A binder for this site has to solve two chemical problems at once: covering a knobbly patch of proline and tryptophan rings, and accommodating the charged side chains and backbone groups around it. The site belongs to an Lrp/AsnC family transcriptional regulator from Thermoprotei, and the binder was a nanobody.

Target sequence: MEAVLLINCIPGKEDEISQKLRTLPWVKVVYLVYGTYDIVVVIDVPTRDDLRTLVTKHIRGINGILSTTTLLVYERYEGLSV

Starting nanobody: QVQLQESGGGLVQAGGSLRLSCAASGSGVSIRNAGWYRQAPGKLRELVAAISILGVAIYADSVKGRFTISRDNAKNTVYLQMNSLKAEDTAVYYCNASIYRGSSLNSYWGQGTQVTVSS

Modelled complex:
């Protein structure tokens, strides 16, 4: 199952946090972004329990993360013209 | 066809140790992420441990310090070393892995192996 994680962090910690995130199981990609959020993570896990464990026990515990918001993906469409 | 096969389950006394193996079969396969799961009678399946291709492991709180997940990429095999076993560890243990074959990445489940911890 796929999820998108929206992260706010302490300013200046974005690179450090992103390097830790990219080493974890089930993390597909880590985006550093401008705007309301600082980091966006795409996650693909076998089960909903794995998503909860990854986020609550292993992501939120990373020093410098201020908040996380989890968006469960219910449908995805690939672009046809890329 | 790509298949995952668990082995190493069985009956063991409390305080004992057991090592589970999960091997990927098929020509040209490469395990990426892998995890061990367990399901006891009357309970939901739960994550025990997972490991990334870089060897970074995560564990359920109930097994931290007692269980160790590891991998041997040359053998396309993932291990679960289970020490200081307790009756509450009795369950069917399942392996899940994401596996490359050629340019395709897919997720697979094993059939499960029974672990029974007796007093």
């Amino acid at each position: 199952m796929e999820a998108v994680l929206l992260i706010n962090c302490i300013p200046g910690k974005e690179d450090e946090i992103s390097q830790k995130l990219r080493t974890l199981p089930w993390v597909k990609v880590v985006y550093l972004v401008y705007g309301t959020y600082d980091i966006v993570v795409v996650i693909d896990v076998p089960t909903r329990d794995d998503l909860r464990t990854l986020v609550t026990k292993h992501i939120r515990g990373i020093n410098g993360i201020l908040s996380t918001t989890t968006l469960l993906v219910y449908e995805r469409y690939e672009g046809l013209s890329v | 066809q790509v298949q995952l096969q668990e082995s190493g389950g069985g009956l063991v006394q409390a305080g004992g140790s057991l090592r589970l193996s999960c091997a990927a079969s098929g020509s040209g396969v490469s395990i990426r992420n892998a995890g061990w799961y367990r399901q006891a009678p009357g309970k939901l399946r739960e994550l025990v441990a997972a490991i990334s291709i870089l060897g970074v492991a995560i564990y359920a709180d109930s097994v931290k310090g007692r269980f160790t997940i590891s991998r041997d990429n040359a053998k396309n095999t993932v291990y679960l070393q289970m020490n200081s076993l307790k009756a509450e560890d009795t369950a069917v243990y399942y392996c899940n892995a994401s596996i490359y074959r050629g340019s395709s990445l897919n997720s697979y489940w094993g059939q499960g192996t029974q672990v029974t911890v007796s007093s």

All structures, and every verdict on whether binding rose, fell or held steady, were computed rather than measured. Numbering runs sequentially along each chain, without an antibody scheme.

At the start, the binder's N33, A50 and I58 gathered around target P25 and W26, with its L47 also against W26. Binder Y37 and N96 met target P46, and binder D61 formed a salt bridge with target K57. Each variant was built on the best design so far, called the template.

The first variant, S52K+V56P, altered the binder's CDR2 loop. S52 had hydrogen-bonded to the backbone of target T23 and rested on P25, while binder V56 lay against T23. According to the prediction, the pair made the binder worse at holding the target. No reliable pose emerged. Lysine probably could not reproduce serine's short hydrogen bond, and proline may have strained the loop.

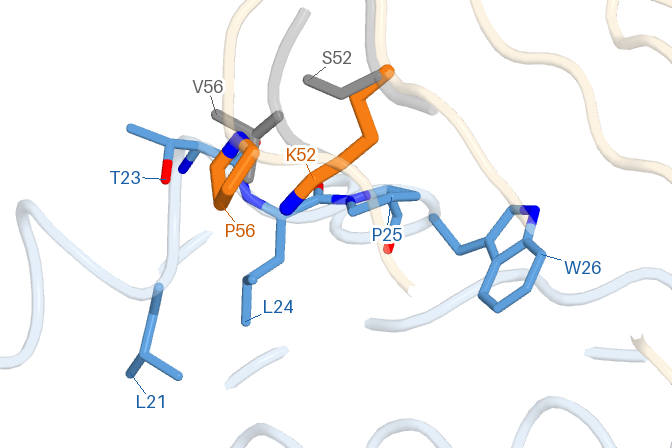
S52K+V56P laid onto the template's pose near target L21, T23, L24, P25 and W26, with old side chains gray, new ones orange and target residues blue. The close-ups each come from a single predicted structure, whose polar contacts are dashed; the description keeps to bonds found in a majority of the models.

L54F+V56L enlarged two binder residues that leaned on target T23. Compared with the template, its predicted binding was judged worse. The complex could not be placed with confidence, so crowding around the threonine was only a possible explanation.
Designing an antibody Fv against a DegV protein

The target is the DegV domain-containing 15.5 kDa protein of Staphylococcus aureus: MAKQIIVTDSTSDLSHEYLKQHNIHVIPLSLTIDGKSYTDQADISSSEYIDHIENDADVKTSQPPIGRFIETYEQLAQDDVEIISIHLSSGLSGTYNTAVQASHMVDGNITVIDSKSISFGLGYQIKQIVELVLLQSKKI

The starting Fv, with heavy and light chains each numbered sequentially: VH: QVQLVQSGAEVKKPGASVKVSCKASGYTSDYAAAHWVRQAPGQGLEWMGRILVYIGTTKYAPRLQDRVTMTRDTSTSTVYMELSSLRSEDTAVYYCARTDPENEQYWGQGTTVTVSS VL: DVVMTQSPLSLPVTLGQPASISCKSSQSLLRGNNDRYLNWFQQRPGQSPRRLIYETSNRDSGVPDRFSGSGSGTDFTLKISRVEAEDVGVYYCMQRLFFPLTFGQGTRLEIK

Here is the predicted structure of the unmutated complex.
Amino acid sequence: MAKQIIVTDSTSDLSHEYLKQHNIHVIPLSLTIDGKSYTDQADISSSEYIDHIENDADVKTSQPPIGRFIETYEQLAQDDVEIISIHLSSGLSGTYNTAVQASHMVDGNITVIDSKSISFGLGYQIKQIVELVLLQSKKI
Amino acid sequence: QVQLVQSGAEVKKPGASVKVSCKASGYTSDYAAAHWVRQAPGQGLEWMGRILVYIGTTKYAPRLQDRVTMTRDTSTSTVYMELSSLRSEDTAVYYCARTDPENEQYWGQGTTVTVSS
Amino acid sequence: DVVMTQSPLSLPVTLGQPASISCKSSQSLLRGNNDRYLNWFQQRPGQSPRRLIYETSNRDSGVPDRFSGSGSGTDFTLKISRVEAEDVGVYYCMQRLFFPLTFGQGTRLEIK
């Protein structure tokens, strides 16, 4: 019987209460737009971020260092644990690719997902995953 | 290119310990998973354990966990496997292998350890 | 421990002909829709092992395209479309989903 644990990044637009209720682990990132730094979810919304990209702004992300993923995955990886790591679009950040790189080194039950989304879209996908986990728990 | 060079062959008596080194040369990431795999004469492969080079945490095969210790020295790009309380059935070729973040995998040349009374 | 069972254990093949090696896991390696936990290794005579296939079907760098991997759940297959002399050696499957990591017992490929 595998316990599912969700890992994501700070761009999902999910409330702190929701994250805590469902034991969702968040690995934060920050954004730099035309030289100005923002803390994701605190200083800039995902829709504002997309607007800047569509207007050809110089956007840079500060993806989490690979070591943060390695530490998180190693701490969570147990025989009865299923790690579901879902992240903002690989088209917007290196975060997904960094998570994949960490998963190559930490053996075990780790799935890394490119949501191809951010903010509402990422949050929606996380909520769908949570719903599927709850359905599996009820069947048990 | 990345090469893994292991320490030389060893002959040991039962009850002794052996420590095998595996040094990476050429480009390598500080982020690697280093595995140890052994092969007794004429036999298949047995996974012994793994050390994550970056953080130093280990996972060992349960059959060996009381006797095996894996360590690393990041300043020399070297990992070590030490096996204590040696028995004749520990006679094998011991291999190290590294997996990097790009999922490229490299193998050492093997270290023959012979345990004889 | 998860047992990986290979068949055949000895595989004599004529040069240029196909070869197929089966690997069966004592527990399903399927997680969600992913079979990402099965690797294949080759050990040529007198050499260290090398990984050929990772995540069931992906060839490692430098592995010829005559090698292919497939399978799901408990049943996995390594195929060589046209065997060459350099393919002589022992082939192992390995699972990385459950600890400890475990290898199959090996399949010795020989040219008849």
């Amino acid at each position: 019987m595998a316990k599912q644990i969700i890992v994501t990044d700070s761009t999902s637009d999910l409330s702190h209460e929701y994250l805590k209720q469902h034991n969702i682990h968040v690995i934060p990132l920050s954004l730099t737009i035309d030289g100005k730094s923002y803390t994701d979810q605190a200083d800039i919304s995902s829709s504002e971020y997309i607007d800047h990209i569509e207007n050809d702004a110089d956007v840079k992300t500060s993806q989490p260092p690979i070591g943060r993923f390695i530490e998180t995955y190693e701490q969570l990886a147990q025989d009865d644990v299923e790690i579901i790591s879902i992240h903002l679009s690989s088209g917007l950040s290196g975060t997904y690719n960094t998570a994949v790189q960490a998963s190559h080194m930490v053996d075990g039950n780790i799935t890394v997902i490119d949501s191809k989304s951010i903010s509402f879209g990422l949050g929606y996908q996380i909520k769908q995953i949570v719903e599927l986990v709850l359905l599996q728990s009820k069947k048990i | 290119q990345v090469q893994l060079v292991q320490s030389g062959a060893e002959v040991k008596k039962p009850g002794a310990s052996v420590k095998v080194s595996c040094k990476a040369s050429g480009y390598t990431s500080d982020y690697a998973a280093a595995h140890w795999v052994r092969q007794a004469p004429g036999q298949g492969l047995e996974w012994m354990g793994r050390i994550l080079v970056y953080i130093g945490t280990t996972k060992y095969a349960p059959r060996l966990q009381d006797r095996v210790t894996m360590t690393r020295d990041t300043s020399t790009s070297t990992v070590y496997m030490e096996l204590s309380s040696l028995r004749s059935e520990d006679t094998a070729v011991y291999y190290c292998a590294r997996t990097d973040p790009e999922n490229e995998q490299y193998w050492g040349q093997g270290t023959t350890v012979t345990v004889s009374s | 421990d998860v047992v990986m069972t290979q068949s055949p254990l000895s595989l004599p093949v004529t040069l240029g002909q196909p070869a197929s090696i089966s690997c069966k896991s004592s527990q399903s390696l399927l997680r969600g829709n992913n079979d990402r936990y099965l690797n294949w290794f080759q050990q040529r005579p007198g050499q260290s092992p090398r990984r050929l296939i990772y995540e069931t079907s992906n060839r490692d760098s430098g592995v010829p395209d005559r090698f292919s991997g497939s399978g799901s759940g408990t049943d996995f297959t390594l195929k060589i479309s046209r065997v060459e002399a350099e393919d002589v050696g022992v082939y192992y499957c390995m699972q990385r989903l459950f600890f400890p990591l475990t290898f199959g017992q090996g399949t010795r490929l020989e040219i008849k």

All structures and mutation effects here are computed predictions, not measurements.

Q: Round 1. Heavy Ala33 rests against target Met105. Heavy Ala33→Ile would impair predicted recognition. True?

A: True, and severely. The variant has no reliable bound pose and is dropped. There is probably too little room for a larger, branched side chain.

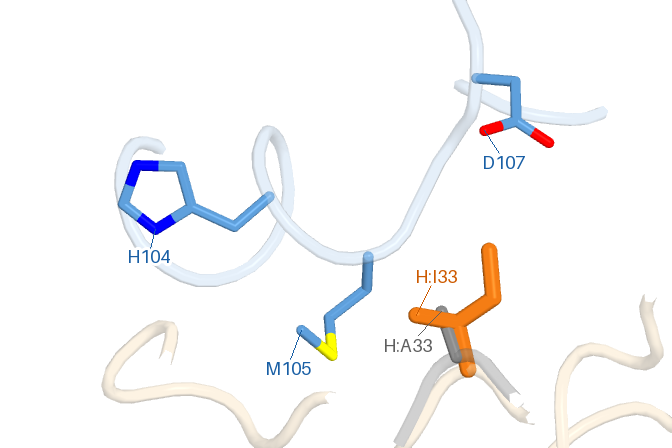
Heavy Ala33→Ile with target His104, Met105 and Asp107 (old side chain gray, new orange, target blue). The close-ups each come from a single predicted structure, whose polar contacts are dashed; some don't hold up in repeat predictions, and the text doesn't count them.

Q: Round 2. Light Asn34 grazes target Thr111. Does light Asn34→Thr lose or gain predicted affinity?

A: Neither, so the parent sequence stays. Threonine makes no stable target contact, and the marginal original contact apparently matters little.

_Work instructions_: Nothing beyond the line that contains "16, 4: 199952946090972004329990993360013209" belongs in the answer; reproduce the entries exactly from their first line through it.

_Task output_:
A binder for this site has to solve two chemical problems at once: covering a knobbly patch of proline and tryptophan rings, and accommodating the charged side chains and backbone groups around it. The site belongs to an Lrp/AsnC family transcriptional regulator from Thermoprotei, and the binder was a nanobody.

Target sequence: MEAVLLINCIPGKEDEISQKLRTLPWVKVVYLVYGTYDIVVVIDVPTRDDLRTLVTKHIRGINGILSTTTLLVYERYEGLSV

Starting nanobody: QVQLQESGGGLVQAGGSLRLSCAASGSGVSIRNAGWYRQAPGKLRELVAAISILGVAIYADSVKGRFTISRDNAKNTVYLQMNSLKAEDTAVYYCNASIYRGSSLNSYWGQGTQVTVSS

Modelled complex:
């Protein structure tokens, strides 16, 4: 199952946090972004329990993360013209 | 066809140790992420441990310090070393892995192996 994680962090910690995130199981990609959020993570896990464990026990515990918001993906469409 | 096969389950006394193996079969396969799961009678399946291709492991709180997940990429095999076993560890243990074959990445489940911890 796929999820998108929206992260706010302490300013200046974005690179450090992103390097830790990219080493974890089930993390597909880590985006550093401008705007309301600082980091966006795409996650693909076998089960909903794995998503909860990854986020609550292993992501939120990373020093410098201020908040996380989890968006469960219910449908995805690939672009046809890329 | 790509298949995952668990082995190493069985009956063991409390305080004992057991090592589970999960091997990927098929020509040209490469395990990426892998995890061990367990399901006891009357309970939901739960994550025990997972490991990334870089060897970074995560564990359920109930097994931290007692269980160790590891991998041997040359053998396309993932291990679960289970020490200081307790009756509450009795369950069917399942392996899940994401596996490359050629340019395709897919997720697979094993059939499960029974672990029974007796007093």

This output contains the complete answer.